[Extracted data entries]
[Start of Attachment]

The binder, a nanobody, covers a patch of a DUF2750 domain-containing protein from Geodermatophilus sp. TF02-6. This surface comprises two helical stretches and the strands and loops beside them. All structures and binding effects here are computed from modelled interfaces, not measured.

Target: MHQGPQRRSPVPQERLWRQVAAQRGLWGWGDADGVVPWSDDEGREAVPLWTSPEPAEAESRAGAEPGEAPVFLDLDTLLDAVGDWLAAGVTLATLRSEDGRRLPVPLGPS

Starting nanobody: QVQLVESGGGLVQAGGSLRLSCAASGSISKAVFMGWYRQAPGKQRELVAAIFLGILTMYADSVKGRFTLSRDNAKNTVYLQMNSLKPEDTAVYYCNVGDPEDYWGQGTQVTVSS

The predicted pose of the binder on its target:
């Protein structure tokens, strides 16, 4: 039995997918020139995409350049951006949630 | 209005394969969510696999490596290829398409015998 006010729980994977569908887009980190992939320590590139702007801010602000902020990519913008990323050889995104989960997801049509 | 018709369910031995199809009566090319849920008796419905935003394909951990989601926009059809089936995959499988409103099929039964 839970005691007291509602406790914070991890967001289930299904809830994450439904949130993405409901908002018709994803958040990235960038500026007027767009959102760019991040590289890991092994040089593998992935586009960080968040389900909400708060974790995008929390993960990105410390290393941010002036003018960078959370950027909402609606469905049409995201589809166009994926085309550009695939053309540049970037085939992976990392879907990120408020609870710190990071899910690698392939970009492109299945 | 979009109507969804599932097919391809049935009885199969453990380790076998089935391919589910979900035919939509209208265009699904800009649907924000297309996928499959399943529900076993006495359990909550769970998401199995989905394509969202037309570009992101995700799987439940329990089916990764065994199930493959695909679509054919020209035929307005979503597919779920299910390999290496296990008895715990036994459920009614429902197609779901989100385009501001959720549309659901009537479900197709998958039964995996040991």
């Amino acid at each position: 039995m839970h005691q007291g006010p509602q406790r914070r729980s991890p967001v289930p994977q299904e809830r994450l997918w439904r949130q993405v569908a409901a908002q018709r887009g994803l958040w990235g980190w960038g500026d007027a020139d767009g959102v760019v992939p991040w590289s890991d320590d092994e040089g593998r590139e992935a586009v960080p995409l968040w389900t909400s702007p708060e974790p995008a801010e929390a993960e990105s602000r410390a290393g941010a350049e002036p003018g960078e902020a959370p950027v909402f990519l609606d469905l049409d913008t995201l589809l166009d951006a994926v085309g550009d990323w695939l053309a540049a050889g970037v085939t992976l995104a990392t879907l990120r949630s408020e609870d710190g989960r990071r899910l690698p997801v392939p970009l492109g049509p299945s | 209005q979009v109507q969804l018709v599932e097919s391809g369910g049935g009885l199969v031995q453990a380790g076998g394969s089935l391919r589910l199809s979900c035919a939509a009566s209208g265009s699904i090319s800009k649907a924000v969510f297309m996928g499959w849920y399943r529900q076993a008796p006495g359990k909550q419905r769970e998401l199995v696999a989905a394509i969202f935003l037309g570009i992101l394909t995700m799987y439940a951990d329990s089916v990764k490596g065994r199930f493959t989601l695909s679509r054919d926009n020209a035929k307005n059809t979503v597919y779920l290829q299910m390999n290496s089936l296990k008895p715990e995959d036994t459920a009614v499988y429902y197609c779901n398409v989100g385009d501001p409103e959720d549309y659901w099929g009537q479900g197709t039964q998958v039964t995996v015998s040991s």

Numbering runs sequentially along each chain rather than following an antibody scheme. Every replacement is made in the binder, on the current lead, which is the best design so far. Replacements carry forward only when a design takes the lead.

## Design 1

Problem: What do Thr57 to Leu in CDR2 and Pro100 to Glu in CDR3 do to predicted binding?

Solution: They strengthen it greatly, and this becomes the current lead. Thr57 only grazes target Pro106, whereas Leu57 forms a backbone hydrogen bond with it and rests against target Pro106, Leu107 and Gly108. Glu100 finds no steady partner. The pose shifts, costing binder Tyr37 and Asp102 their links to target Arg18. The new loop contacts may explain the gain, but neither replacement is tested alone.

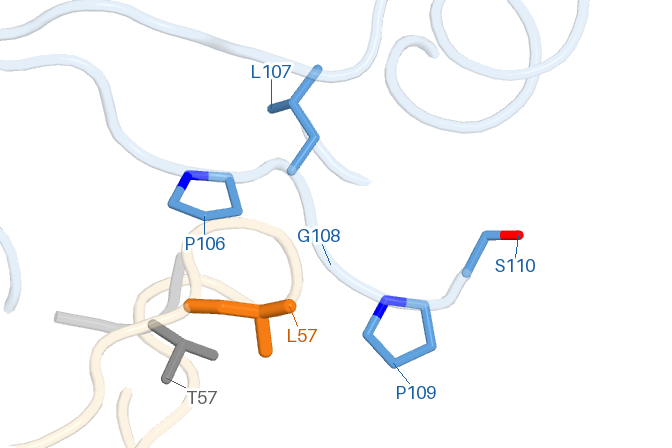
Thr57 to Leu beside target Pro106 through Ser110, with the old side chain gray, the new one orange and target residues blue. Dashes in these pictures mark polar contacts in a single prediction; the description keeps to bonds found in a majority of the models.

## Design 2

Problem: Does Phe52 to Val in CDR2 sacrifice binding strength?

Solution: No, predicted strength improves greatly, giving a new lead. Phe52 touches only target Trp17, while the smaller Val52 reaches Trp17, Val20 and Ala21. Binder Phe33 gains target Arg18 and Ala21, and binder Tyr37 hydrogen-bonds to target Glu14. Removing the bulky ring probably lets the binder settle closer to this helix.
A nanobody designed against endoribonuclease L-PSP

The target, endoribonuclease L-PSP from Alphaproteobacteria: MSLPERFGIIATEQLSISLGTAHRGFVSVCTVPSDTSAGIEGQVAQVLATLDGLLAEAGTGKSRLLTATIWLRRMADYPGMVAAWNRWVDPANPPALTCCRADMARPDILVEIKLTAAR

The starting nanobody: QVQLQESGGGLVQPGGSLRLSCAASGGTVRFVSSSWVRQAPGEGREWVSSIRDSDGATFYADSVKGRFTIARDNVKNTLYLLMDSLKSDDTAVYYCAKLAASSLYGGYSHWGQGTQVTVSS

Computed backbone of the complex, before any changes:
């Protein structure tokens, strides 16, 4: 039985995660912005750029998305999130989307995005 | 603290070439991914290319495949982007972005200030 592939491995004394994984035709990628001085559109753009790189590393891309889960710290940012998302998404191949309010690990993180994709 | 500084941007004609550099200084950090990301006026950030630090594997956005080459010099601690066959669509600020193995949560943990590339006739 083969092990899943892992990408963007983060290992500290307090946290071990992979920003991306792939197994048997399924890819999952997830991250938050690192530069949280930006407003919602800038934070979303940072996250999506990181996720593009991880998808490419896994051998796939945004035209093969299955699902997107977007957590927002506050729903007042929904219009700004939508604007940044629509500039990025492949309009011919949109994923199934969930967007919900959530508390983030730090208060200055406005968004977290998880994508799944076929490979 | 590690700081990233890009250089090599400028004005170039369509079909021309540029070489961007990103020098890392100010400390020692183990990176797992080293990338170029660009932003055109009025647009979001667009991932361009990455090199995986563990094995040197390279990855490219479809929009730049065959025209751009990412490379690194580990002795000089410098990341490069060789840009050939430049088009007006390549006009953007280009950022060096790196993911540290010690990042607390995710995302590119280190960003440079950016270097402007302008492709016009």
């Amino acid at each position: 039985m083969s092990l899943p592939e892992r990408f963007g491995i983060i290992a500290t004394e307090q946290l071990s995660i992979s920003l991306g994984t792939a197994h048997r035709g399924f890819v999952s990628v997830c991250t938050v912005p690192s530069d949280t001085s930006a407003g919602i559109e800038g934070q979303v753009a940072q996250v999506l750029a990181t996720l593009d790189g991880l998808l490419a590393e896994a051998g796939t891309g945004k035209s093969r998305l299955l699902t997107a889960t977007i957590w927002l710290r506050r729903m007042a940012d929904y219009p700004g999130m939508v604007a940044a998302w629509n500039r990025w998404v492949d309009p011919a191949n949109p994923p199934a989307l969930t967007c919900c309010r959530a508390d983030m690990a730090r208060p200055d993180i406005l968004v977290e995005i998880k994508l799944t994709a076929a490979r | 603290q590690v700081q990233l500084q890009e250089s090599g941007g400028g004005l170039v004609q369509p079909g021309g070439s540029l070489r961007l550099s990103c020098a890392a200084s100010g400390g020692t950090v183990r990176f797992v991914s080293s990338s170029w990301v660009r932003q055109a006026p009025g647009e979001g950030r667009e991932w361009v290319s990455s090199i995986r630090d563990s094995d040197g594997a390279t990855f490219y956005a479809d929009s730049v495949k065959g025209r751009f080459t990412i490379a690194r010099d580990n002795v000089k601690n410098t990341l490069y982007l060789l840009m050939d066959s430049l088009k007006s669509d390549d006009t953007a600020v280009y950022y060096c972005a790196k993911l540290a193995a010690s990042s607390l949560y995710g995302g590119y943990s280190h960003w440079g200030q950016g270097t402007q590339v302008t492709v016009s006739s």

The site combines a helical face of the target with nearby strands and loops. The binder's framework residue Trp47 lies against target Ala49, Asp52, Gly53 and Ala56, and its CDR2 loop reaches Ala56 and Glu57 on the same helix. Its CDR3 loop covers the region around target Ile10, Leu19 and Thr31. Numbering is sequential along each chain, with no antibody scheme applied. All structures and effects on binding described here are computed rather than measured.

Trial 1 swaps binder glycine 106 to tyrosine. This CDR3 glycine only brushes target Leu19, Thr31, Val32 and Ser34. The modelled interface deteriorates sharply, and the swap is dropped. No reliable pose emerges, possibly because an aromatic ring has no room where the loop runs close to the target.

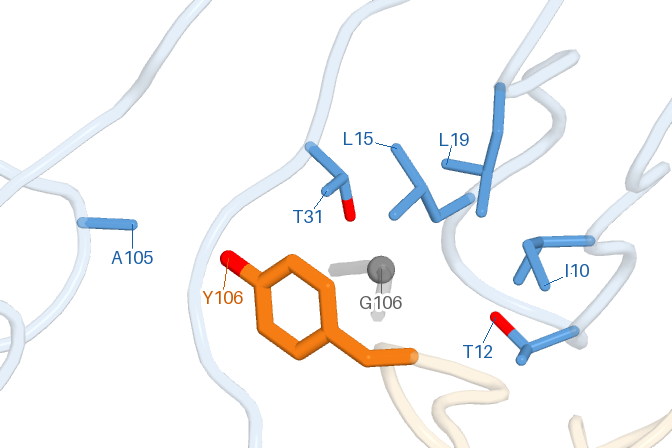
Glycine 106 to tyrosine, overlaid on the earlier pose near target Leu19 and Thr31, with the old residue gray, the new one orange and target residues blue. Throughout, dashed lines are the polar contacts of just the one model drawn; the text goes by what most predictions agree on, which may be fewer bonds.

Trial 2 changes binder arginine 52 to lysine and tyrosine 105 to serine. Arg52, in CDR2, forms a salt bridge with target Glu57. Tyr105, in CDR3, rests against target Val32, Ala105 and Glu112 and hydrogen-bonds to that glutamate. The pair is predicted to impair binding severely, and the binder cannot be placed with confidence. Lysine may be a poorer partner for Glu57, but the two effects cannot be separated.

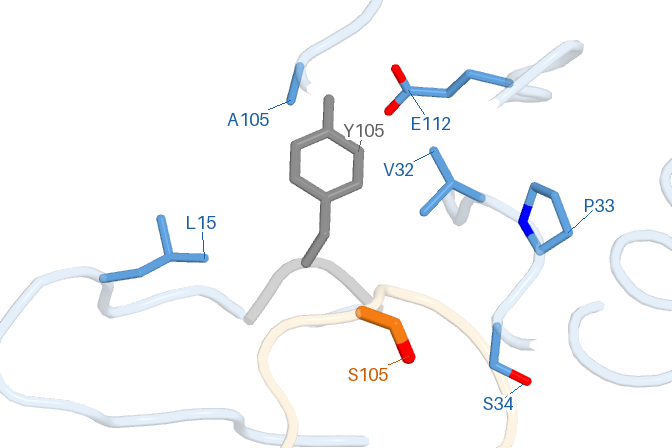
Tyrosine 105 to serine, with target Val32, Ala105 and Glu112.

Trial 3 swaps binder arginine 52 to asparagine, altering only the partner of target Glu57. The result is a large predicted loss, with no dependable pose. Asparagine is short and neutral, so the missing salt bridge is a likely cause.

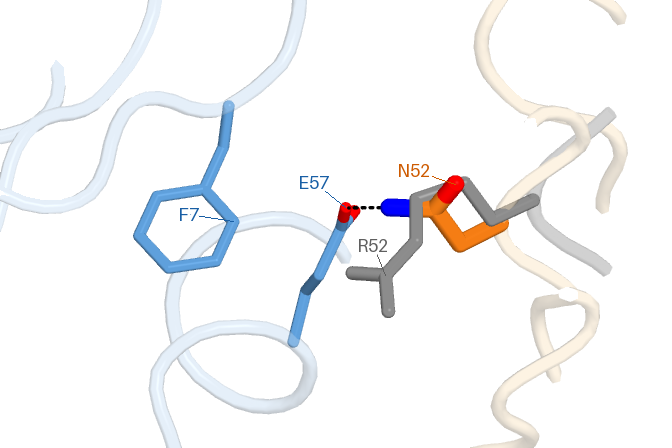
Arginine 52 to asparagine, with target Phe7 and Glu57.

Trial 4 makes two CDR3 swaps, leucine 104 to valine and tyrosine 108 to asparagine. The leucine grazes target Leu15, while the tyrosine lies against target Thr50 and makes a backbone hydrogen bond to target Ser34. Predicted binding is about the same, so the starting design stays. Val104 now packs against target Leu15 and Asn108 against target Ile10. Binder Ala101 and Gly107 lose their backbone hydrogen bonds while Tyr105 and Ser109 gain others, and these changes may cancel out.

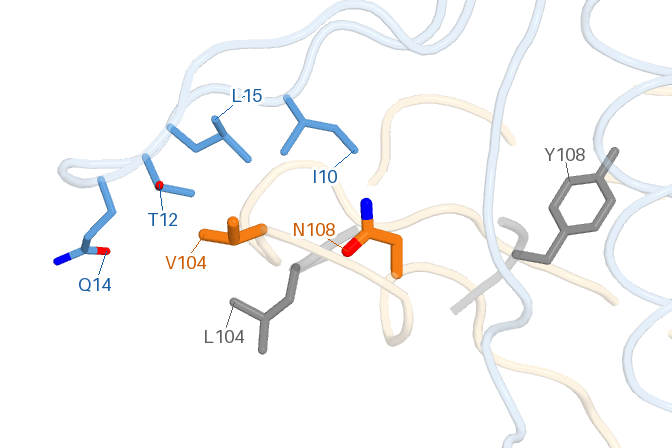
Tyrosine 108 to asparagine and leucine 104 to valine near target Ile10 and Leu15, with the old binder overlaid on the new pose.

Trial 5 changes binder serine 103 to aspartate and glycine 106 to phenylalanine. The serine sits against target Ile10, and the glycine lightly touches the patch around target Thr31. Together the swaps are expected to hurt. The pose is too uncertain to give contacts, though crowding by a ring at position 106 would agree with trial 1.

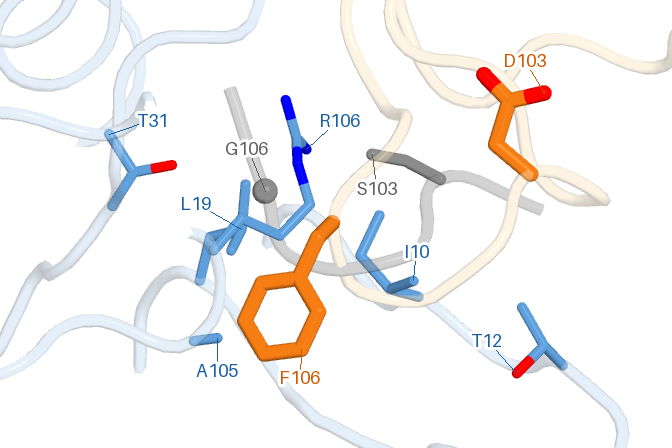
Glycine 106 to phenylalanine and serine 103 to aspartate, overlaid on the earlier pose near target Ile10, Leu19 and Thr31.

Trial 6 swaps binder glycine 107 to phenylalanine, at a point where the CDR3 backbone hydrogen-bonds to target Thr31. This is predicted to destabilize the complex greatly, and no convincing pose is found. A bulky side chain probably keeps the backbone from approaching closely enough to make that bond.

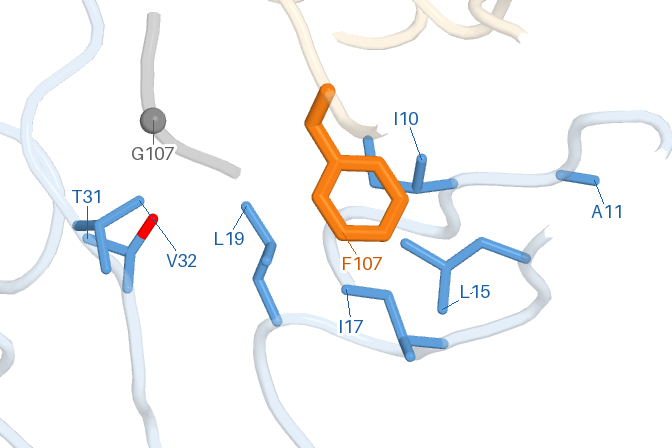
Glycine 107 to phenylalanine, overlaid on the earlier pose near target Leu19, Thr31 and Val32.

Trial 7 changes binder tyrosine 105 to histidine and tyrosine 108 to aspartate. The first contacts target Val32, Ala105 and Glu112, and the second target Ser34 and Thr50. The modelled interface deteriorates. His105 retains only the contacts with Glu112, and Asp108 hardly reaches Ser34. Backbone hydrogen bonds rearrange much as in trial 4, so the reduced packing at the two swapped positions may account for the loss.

[End of Attachment]

Brief:
For this exercise, repeat exactly the lines of the data above from the one with "Solution: No, predicted" down to the one with "Computed backbone of", both end lines included.

Solution to the problem:
Solution: No, predicted strength improves greatly, giving a new lead. Phe52 touches only target Trp17, while the smaller Val52 reaches Trp17, Val20 and Ala21. Binder Phe33 gains target Arg18 and Ala21, and binder Tyr37 hydrogen-bonds to target Glu14. Removing the bulky ring probably lets the binder settle closer to this helix.
A nanobody designed against endoribonuclease L-PSP

The target, endoribonuclease L-PSP from Alphaproteobacteria: MSLPERFGIIATEQLSISLGTAHRGFVSVCTVPSDTSAGIEGQVAQVLATLDGLLAEAGTGKSRLLTATIWLRRMADYPGMVAAWNRWVDPANPPALTCCRADMARPDILVEIKLTAAR

The starting nanobody: QVQLQESGGGLVQPGGSLRLSCAASGGTVRFVSSSWVRQAPGEGREWVSSIRDSDGATFYADSVKGRFTIARDNVKNTLYLLMDSLKSDDTAVYYCAKLAASSLYGGYSHWGQGTQVTVSS

Computed backbone of the complex, before any changes:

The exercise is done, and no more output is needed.